The errors between the forward model and the experimental data (especially for those source-detector pairs that are close to ignored boundaries) can generate non-ignorable noises and should be addressed in the future. Semi-infinite geometry model is limited when multiple boundaries exist in experiments. Deep learning and artificial intelligence can provide alternative solutions to address this issue when a significant amount of data is available to train the model without relying on the specific boundary conditions.

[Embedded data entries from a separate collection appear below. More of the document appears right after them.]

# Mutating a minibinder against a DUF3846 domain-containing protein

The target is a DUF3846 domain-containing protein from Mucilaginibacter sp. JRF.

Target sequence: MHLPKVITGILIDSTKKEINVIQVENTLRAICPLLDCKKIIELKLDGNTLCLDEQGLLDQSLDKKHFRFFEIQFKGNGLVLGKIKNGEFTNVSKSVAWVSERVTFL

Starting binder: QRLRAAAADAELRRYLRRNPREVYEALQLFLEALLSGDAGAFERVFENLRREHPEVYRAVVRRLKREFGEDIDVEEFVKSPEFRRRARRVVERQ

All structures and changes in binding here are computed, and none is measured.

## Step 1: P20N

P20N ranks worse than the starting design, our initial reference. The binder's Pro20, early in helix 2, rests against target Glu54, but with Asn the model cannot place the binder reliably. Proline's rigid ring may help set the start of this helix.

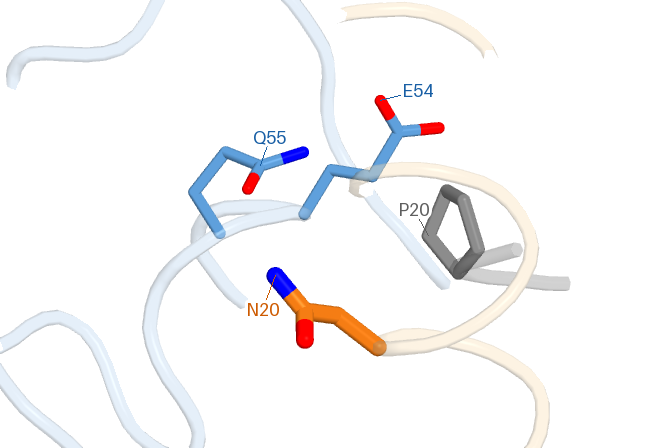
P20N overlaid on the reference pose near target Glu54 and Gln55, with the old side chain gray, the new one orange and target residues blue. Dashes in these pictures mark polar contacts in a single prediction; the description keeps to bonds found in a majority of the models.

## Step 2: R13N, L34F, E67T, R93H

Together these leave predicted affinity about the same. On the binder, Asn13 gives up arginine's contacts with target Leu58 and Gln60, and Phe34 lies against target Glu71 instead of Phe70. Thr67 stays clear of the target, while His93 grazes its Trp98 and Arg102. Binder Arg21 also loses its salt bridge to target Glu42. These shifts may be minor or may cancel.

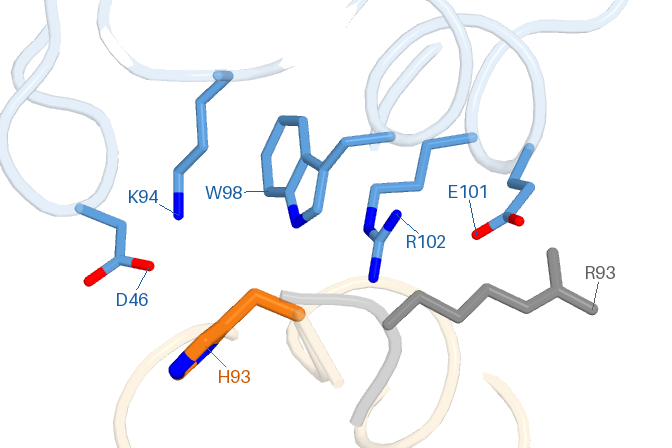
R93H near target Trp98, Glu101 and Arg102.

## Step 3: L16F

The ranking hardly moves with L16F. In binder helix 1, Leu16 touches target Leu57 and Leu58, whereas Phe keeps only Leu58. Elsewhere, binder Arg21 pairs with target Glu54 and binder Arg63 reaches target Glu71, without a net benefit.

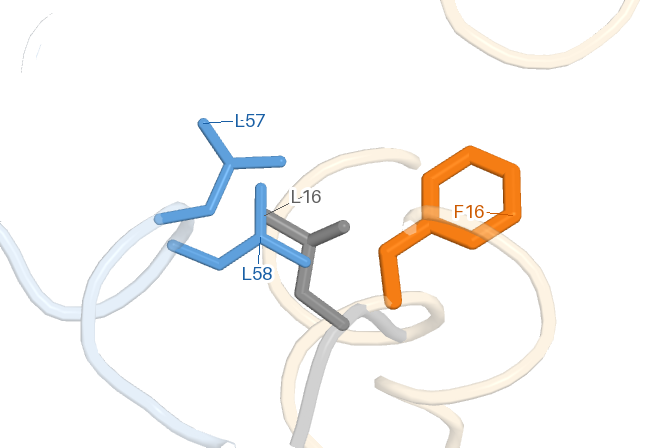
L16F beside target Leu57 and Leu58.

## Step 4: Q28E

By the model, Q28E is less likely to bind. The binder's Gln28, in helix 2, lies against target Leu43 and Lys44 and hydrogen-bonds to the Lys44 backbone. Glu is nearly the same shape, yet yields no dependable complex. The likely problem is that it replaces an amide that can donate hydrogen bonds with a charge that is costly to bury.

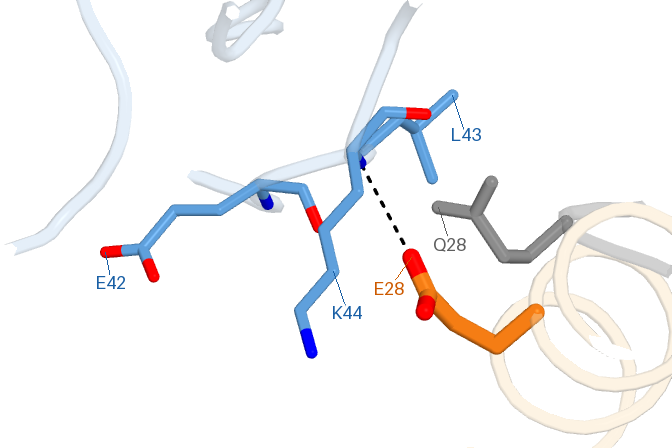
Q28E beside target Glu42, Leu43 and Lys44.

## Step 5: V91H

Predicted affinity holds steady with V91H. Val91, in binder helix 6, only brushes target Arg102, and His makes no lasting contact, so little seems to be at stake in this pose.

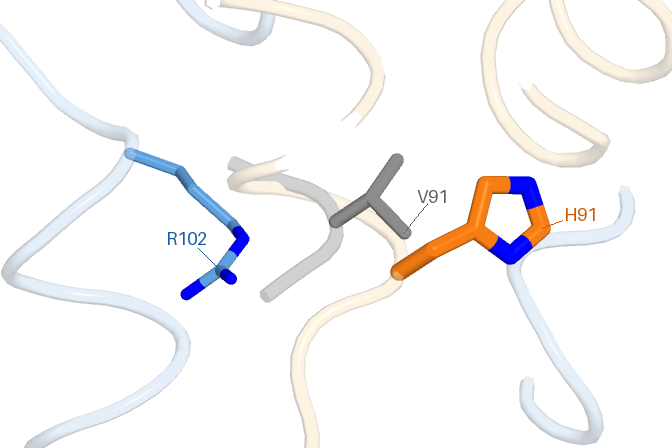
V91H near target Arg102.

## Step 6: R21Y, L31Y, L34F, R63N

Lastly, a perturbed homogeneous tissue model was used in this study to establish and validate the multimodal DOT/FDOT imaging workflow under controlled optical conditions. Real biological tissues exhibit heterogeneity, which may influence reconstruction performance and may require incorporating spatial priors or more advanced reconstruction strategies. Future work will extend the system to heterogeneous phantoms and biological tissues, where such improvements will be implemented as needed.

Conclusions

This study successfully developed, tested, and characterized a low-cost system for diffuse optical tomography (DOT) and fluorescence DOT (FDOT). By integrating an Uno R3 microcontroller with MATLAB, multiple light sources were precisely controlled to sequentially illuminate a scattering medium with sub-millisecond accuracy. A standard smartphone camera was used as a high-density detector array—capturing signals from 322 positions in DOT and 240 in FDOT—far exceeding the capabilities of traditional fiber-and-photodetector systems. Spatial co-registration between light sources and detectors was accurately achieved using a paper ruler method. The recorded videos were processed using custom methods developed in this study, converting them into scientific signals for characterizing the optical properties of the medium and performing DOT and FDOT imaging. These techniques enabled successful 3D imaging of absorbing and fluorescent targets, as well as temperature variations, within a scattering medium. Owing to its low cost and robust functionality, this system holds significant potential for researchers, educators, and students—from high school to medical school—working with limited resources for research, education, or training.